Страница 24 из 44
«Выйдя за Скоули, Маргарет не перестала встречаться со Стэплтоном. Они ежедневно виделись на работе, и для них не составляло труда перекинуться словечком за спиной Скоули. Таким образом, они использовали любую возможность для того, чтобы договориться и провести часок-другой наедине. Однако свободнее всего они чувствовали себя, когда Скоули уезжал навестить родных — это случалось каждый второй уик-энд. В это время влюбленная пара обычно совершала загородные прогулки. Остановившись в каком-нибудь мотеле, они…»
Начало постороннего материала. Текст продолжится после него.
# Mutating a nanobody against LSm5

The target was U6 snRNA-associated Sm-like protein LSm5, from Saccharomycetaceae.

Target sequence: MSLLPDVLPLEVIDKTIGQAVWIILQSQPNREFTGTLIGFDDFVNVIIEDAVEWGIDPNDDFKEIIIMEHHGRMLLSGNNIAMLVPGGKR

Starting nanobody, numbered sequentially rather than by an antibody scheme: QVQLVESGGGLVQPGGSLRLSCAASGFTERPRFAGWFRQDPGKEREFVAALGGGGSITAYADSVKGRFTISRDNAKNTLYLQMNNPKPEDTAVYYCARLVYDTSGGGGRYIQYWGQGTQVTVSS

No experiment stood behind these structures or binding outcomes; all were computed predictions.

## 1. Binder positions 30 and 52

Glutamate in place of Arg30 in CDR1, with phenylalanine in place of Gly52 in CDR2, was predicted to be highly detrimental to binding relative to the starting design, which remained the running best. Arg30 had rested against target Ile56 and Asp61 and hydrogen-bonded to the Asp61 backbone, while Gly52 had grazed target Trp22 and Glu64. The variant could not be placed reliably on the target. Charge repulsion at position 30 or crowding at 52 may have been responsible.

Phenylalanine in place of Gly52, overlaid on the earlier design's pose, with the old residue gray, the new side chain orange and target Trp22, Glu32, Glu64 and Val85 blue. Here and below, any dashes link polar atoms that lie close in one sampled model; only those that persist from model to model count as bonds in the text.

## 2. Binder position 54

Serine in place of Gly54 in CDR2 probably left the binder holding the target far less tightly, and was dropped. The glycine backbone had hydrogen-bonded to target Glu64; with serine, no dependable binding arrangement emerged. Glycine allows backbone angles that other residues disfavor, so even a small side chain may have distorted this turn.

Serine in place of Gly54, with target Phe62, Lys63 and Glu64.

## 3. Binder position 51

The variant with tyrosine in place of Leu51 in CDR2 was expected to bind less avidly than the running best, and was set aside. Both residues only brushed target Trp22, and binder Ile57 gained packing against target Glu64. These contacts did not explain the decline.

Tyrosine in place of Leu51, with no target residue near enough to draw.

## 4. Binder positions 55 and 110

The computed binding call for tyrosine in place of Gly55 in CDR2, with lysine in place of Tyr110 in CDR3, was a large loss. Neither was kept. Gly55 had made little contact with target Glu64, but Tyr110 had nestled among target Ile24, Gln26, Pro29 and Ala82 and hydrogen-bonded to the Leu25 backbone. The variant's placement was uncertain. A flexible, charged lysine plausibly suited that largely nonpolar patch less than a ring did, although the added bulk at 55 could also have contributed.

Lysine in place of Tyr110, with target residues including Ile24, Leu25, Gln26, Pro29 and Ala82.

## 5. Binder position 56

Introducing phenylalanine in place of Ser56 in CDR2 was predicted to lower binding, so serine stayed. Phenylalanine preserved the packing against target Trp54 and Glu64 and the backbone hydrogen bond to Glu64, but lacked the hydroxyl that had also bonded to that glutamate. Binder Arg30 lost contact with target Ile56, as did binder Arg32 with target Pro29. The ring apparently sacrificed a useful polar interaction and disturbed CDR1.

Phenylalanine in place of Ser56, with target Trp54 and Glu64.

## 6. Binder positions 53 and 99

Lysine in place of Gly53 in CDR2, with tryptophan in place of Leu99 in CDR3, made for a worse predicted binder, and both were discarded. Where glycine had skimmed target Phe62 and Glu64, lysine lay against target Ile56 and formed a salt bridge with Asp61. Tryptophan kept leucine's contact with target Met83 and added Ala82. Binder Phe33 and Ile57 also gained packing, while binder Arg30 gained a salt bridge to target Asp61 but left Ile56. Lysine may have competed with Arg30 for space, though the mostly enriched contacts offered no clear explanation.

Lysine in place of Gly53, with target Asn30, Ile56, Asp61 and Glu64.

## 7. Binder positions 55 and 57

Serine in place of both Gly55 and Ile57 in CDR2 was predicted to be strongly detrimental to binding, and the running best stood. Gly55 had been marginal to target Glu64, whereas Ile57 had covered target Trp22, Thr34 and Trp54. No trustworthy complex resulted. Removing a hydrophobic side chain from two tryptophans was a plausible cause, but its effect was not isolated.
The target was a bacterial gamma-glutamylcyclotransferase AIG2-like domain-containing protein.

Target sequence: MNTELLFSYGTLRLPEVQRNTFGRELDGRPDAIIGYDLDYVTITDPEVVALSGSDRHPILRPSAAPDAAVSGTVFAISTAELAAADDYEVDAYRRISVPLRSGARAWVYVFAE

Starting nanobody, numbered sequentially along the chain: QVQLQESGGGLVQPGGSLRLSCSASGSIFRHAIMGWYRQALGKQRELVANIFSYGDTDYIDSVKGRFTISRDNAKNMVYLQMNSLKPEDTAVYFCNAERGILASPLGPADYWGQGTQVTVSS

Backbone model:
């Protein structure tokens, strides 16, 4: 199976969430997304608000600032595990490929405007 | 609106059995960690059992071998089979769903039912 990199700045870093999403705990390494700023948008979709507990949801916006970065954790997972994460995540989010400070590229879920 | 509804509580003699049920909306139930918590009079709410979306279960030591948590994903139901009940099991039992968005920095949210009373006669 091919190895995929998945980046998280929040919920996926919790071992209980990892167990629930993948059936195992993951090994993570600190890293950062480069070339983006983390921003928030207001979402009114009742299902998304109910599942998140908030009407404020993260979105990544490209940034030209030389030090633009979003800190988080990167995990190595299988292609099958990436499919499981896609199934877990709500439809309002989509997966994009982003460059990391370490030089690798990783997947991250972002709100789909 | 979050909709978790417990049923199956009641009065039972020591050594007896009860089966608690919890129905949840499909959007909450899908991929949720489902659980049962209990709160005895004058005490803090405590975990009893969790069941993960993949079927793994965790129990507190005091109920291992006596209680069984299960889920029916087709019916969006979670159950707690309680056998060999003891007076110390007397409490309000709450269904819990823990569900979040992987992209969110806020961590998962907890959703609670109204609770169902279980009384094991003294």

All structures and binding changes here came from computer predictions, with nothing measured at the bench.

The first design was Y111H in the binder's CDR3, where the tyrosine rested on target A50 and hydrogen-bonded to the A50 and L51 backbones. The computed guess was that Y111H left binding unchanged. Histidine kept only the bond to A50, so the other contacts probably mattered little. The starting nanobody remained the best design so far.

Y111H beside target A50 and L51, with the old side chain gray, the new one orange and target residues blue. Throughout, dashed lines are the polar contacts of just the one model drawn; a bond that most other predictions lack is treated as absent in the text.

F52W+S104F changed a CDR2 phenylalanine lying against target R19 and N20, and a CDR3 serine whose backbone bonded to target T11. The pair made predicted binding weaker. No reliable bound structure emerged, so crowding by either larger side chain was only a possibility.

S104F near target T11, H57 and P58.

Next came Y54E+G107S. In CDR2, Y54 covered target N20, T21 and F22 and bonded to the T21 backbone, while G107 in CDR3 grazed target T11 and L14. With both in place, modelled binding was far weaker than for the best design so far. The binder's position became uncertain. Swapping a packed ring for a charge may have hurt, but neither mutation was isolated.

Боже мой! Ирвингу не хотелось читать дальше, но он пересилил себя. Наконец у него открылись глаза. В книге была изложена вся история преступной связи его жены с ненавистным Ронни Стэплтоном. Каким же дураком надо было быть, чтобы не видеть того, о чем давно знали все сотрудники фирмы! Теперь Ирвинг понимал, откуда брались все эти кривые улыбочки, которые он не раз замечал на лицах своих коллег. Он читал и читал, иногда отрываясь от книги, чтобы перевести дух, и обращая в окно невидящий взор. Вскоре ему стало казаться, что худшее уже позади, однако его ждала еще одна неожиданность. Вскоре он добрался до места, где говорилось:
«Скоули перевел на жену половину своего капитала. Кроме того, по подсказке Стэплтона он застраховал в ее пользу свою жизнь — в случае его смерти Маргарет должна была получить миллион долларов. Хотя Ирвинг ничего не подозревал, через год после его брака с Маргарет любовники стали тяготиться своим нелегальным положением. Миссис Скоули могла бы просто потребовать развода — муж пошел бы на это, но тогда ей досталась бы лишь половина его денег. Однако Маргарет хотелось большего, и влюбленная пара задумала страшное преступление. Они решили убить Ирвинга и таким образом не только завладеть всем его капиталом, но и сорвать куш, который сулила страховка».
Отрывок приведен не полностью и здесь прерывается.